» ASSIGNMENT: Scan the data below for the string "SDAKQDAKIAGMNKAEGEQELKELYDAFLLLKFFHDNFIGLNKKALKAAIRTILDAVKQTAKDVFGGKPLPDEKEMEKVLQ". Show every line where it turns up.

BEGIN DATA FOR THIS EXERCISE

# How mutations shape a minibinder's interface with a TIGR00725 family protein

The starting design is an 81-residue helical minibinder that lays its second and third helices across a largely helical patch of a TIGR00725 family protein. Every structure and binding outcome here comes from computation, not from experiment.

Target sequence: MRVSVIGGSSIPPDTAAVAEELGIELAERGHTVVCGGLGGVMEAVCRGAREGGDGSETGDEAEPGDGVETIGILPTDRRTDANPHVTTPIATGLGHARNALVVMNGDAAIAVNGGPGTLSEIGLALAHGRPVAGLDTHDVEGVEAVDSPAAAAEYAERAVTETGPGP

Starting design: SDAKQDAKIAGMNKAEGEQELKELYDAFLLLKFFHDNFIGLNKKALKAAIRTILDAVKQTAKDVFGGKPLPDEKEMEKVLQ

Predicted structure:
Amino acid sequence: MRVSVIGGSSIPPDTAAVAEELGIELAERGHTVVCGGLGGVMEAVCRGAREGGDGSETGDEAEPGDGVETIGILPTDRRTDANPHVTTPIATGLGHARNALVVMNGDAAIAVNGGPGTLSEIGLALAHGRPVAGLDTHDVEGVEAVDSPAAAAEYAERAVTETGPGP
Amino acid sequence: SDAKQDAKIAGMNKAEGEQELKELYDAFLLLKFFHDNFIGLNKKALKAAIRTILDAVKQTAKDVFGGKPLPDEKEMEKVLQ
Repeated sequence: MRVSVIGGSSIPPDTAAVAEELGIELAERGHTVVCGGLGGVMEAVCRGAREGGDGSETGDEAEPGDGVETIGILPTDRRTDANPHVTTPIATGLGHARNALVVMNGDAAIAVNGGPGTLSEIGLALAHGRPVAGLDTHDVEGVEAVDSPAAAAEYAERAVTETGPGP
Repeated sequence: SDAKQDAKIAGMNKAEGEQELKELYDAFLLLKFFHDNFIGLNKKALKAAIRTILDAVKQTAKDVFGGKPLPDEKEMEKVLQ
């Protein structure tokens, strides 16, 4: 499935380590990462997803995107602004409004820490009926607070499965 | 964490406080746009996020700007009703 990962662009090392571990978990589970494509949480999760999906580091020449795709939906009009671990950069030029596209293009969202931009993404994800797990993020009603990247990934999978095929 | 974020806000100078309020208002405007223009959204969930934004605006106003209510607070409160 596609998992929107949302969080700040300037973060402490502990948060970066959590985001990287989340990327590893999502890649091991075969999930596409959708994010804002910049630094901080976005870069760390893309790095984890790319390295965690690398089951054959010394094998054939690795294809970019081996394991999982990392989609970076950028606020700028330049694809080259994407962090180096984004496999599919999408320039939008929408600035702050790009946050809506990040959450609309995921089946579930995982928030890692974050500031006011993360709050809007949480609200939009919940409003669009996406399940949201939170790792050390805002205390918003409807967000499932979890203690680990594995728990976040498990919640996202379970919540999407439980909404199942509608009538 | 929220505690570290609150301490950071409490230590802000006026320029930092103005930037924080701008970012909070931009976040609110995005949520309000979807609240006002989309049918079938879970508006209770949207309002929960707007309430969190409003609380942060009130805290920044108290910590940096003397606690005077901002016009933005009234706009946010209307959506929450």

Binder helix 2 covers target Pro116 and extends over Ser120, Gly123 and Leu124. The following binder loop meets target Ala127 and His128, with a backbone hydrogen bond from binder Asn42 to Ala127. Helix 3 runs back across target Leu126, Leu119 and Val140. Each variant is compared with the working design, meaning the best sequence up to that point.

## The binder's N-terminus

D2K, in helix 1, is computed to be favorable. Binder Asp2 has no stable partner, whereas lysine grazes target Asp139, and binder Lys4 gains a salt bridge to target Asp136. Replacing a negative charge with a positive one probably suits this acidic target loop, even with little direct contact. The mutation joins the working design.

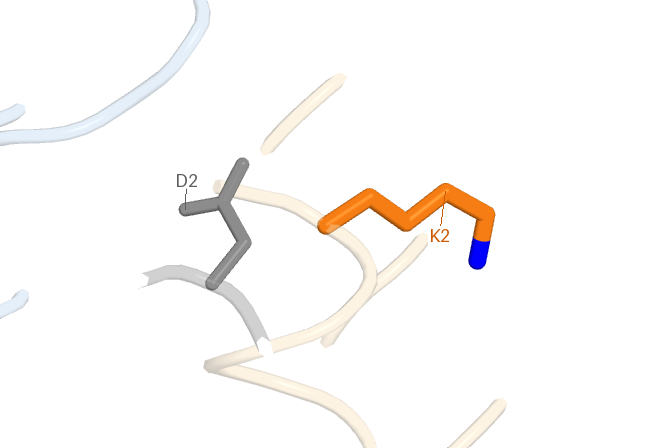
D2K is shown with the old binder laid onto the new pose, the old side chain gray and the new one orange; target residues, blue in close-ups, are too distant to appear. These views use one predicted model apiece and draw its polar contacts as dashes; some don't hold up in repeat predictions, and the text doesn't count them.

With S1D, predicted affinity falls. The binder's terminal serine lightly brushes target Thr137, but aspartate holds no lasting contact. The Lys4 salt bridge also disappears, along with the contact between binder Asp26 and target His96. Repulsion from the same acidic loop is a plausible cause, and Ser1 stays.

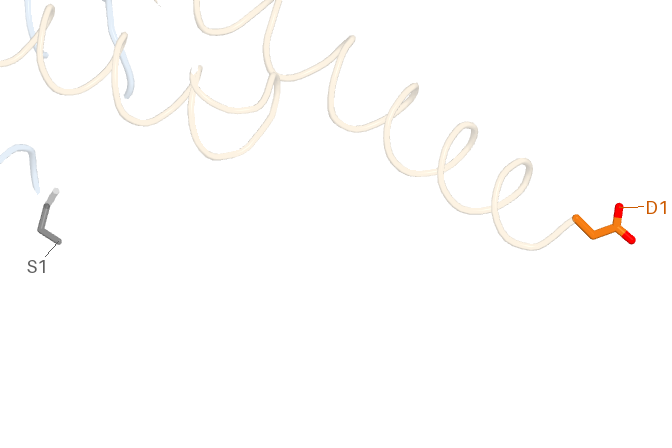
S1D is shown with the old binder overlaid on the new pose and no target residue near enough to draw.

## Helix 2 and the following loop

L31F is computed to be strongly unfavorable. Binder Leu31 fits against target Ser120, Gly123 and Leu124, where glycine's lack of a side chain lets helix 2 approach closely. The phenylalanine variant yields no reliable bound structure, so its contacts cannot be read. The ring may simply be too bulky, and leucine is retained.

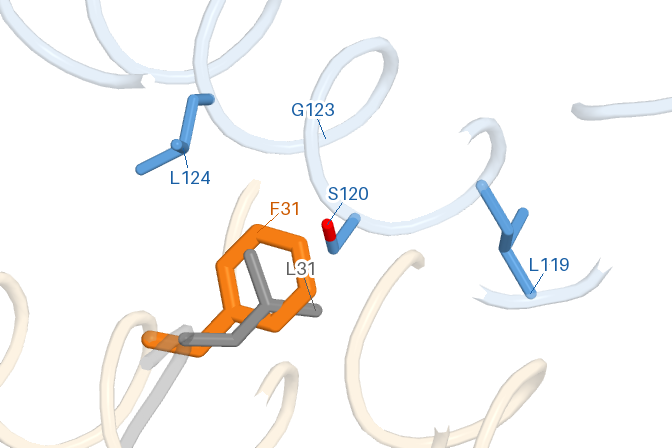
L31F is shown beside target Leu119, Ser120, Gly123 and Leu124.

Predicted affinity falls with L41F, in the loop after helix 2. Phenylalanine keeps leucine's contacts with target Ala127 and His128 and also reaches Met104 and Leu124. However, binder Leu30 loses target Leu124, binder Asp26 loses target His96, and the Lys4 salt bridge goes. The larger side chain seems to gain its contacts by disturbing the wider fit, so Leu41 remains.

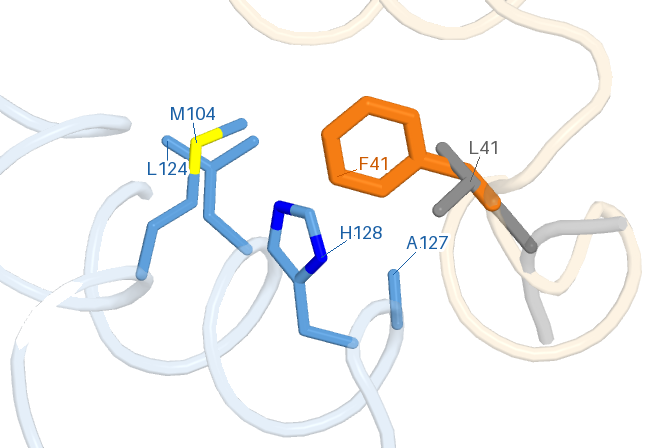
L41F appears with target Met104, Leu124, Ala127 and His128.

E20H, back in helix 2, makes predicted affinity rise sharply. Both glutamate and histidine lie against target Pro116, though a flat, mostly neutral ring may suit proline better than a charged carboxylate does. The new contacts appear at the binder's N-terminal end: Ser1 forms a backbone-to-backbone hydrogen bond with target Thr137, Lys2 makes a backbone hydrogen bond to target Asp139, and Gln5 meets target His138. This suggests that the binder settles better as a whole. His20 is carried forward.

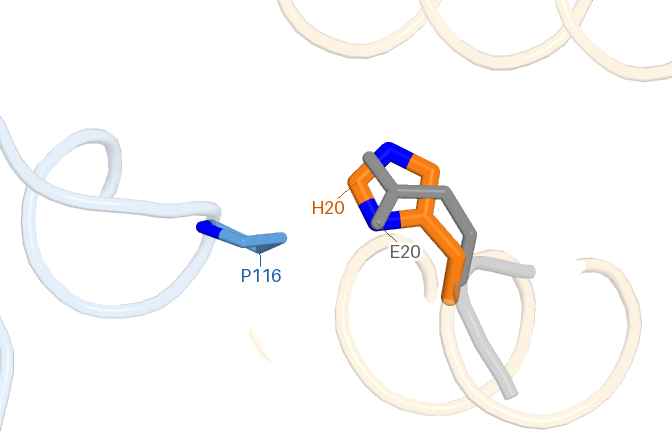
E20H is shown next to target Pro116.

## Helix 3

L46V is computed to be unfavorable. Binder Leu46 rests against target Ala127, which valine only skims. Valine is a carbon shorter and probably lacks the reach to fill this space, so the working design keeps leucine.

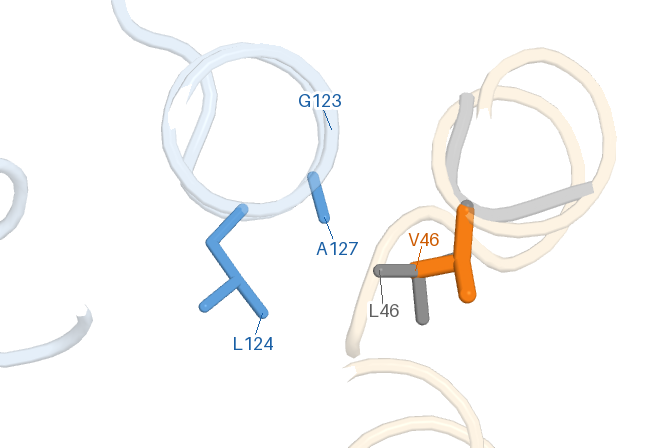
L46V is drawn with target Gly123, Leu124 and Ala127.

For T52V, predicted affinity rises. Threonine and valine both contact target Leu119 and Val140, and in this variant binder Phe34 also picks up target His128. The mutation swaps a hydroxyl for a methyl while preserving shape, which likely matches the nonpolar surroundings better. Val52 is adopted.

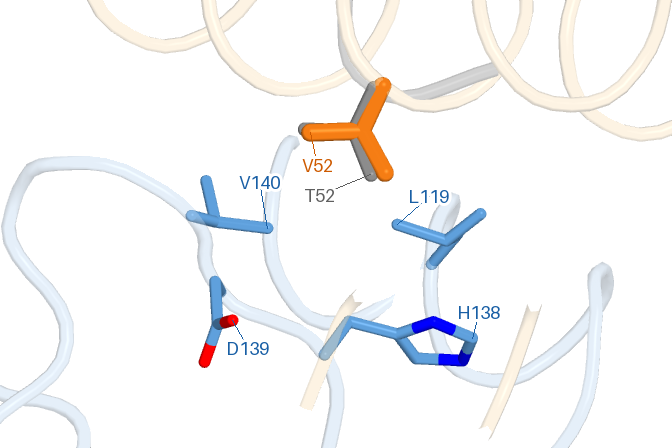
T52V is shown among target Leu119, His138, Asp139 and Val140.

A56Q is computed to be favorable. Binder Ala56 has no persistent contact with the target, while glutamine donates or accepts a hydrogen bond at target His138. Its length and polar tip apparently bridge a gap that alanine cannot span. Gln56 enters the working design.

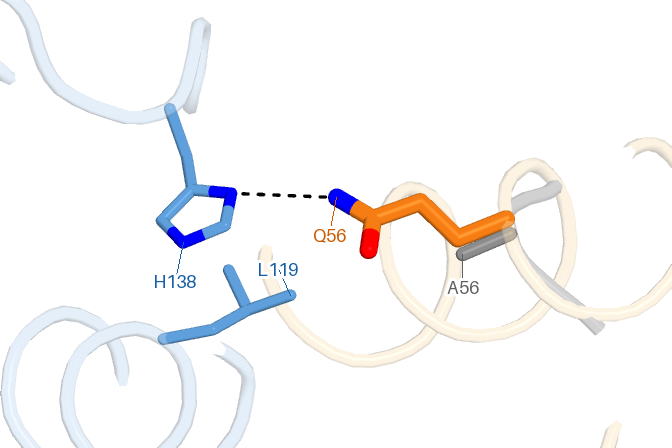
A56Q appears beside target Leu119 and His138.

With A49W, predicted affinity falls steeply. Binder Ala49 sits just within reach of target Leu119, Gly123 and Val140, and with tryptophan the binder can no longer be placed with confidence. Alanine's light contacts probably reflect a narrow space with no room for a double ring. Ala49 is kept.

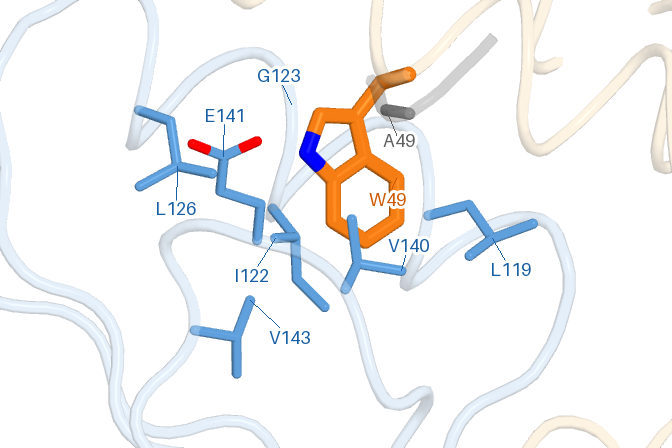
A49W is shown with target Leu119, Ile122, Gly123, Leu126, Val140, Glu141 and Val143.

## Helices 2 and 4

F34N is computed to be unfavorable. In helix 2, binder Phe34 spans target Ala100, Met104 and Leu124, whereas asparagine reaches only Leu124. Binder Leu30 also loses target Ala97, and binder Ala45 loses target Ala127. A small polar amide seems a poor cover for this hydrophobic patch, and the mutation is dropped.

END DATA FOR THIS EXERCISE

» SOLUTION TO THIS EXERCISE:
Starting design: SDAKQDAKIAGMNKAEGEQELKELYDAFLLLKFFHDNFIGLNKKALKAAIRTILDAVKQTAKDVFGGKPLPDEKEMEKVLQ
Amino acid sequence: SDAKQDAKIAGMNKAEGEQELKELYDAFLLLKFFHDNFIGLNKKALKAAIRTILDAVKQTAKDVFGGKPLPDEKEMEKVLQ
Repeated sequence: SDAKQDAKIAGMNKAEGEQELKELYDAFLLLKFFHDNFIGLNKKALKAAIRTILDAVKQTAKDVFGGKPLPDEKEMEKVLQ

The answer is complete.